- Collected data:
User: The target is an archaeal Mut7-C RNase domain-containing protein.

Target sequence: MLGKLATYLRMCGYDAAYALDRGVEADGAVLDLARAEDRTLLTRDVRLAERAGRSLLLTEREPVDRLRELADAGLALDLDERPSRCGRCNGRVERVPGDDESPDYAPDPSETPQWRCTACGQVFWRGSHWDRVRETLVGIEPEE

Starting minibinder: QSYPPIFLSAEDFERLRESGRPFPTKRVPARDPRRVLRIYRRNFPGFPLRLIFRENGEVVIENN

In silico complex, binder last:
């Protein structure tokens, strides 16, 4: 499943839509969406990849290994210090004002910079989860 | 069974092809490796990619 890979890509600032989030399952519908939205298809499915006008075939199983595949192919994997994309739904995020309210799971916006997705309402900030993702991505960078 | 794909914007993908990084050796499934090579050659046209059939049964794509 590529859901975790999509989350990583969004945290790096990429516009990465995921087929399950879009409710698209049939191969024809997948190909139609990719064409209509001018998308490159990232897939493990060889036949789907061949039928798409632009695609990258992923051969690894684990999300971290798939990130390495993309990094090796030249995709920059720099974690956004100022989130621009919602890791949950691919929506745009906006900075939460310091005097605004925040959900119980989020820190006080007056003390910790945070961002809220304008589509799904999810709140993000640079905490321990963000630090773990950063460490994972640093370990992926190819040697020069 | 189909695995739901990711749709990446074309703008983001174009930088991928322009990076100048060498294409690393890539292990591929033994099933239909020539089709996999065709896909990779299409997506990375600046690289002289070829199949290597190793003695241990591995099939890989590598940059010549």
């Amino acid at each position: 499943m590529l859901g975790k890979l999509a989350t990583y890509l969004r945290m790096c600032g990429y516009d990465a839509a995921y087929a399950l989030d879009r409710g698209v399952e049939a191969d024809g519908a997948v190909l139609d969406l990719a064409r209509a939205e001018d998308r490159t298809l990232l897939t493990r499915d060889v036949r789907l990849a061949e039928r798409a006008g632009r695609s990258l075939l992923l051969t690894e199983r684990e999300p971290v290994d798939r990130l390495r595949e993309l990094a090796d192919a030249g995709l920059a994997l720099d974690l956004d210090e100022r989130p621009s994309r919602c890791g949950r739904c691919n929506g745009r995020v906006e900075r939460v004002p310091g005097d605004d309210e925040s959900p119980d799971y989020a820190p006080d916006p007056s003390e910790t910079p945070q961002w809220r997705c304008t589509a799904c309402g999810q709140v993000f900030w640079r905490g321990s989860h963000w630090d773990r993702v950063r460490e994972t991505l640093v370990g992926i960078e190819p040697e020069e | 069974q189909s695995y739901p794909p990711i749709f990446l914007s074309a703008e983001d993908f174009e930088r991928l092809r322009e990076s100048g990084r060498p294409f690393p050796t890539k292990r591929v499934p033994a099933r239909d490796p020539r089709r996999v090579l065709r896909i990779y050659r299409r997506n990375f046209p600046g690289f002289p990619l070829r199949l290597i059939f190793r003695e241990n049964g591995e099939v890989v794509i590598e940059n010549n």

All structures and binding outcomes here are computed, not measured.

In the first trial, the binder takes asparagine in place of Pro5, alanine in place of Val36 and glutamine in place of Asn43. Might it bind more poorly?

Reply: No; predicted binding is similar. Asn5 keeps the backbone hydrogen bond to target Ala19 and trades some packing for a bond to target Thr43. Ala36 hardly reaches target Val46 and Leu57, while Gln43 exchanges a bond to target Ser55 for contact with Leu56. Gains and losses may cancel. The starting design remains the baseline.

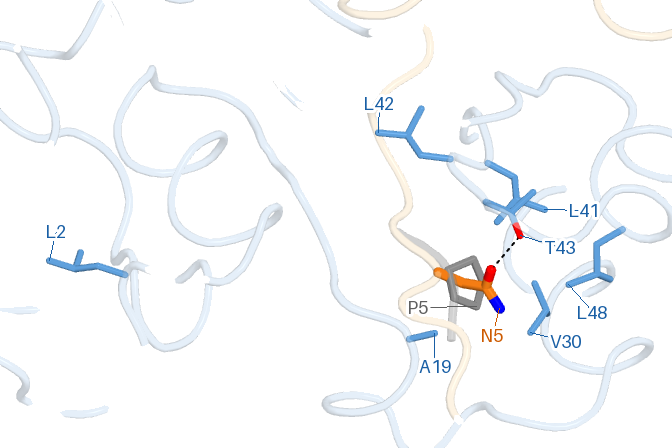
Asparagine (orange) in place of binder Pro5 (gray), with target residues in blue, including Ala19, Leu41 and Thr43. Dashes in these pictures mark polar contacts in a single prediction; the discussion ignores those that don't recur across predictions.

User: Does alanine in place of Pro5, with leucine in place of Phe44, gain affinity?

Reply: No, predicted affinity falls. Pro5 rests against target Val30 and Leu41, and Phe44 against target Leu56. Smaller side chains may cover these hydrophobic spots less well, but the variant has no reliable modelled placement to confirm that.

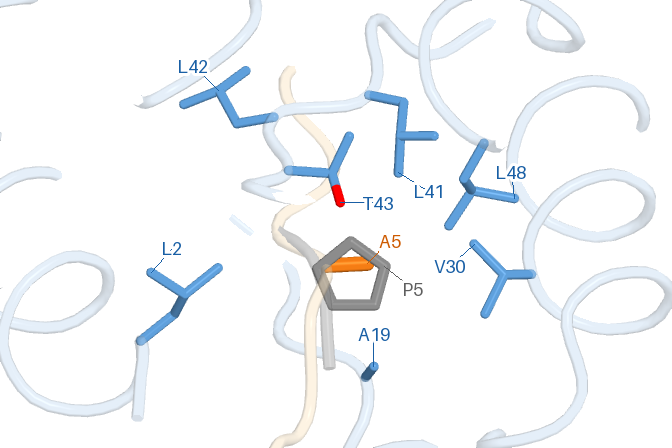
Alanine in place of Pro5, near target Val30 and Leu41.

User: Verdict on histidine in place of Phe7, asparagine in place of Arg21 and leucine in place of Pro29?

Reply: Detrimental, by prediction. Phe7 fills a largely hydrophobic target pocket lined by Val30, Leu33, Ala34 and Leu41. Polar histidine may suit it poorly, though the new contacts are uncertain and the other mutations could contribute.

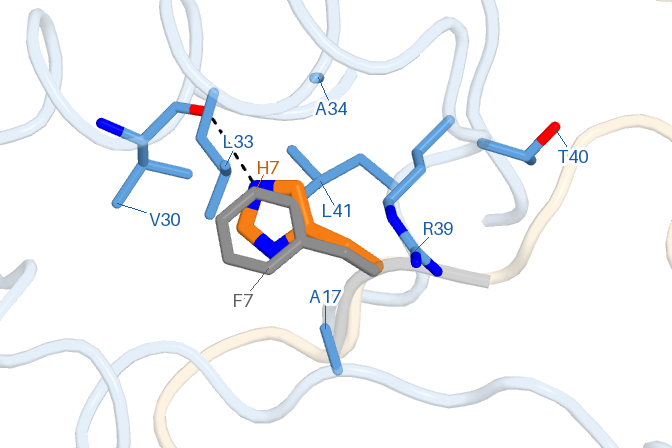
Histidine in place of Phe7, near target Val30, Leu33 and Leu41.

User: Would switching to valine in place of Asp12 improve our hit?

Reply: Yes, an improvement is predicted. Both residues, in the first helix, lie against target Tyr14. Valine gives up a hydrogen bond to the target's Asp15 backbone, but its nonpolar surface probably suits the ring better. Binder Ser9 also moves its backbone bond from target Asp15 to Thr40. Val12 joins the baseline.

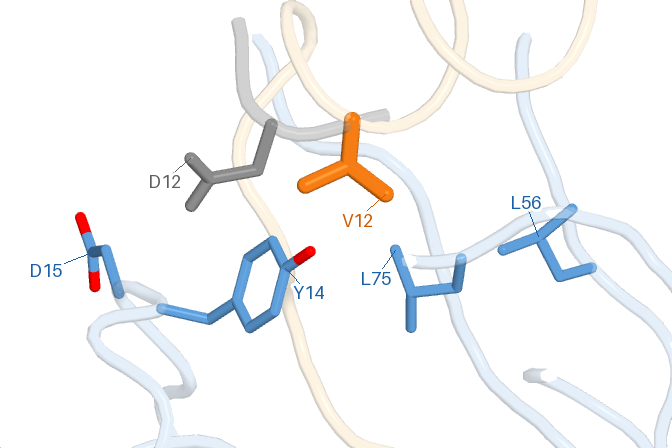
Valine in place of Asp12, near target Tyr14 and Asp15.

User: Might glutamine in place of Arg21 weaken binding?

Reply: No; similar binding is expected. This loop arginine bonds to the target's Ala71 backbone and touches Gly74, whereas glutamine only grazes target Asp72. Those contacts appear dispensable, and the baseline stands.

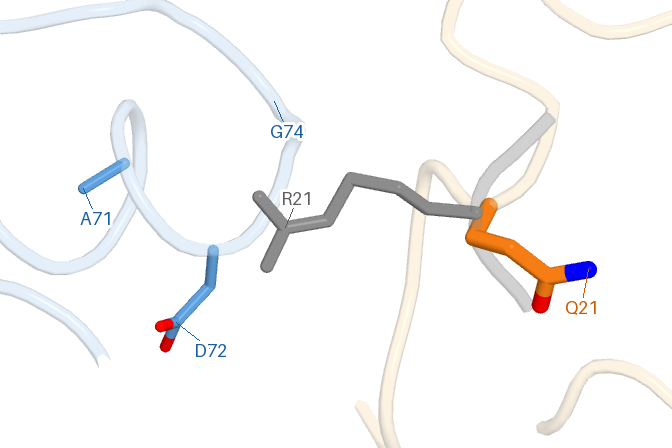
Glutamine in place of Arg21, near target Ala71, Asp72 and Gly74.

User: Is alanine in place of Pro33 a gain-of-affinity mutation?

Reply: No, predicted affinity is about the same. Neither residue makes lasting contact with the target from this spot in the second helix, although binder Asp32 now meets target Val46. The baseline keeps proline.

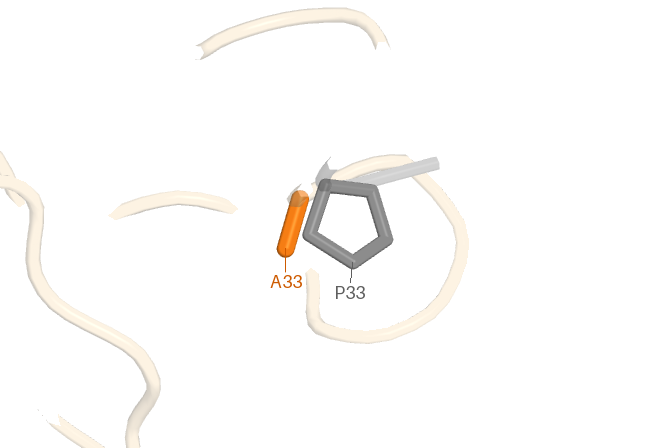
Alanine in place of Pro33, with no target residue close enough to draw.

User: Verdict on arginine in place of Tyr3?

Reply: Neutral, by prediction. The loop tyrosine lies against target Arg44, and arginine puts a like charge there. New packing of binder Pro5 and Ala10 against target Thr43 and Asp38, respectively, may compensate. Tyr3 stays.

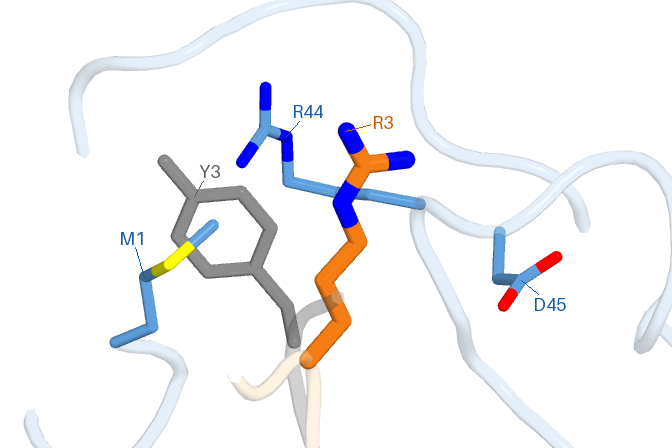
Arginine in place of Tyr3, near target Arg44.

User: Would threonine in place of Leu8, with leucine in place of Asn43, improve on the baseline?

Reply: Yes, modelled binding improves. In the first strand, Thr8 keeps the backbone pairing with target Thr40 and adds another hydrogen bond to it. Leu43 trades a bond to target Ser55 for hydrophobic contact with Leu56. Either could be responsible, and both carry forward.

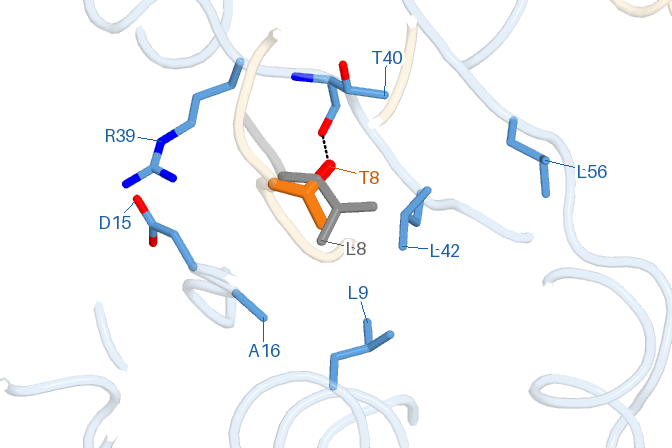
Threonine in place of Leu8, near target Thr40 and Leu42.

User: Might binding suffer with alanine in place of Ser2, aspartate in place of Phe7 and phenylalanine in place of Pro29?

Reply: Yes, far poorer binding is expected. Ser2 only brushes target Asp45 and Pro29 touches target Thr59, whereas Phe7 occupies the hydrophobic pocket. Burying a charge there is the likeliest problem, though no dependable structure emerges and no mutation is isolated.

- WORK REQUIRED:
Give again the stretch of the entries above that begins at the line with "User: Does alanine" and ends at the line with "Alanine in place of Pro5, near", word for word, with no pictures.

- FINISHED TASK:
User: Does alanine in place of Pro5, with leucine in place of Phe44, gain affinity?

Reply: No, predicted affinity falls. Pro5 rests against target Val30 and Leu41, and Phe44 against target Leu56. Smaller side chains may cover these hydrophobic spots less well, but the variant has no reliable modelled placement to confirm that.

Alanine in place of Pro5, near target Val30 and Leu41.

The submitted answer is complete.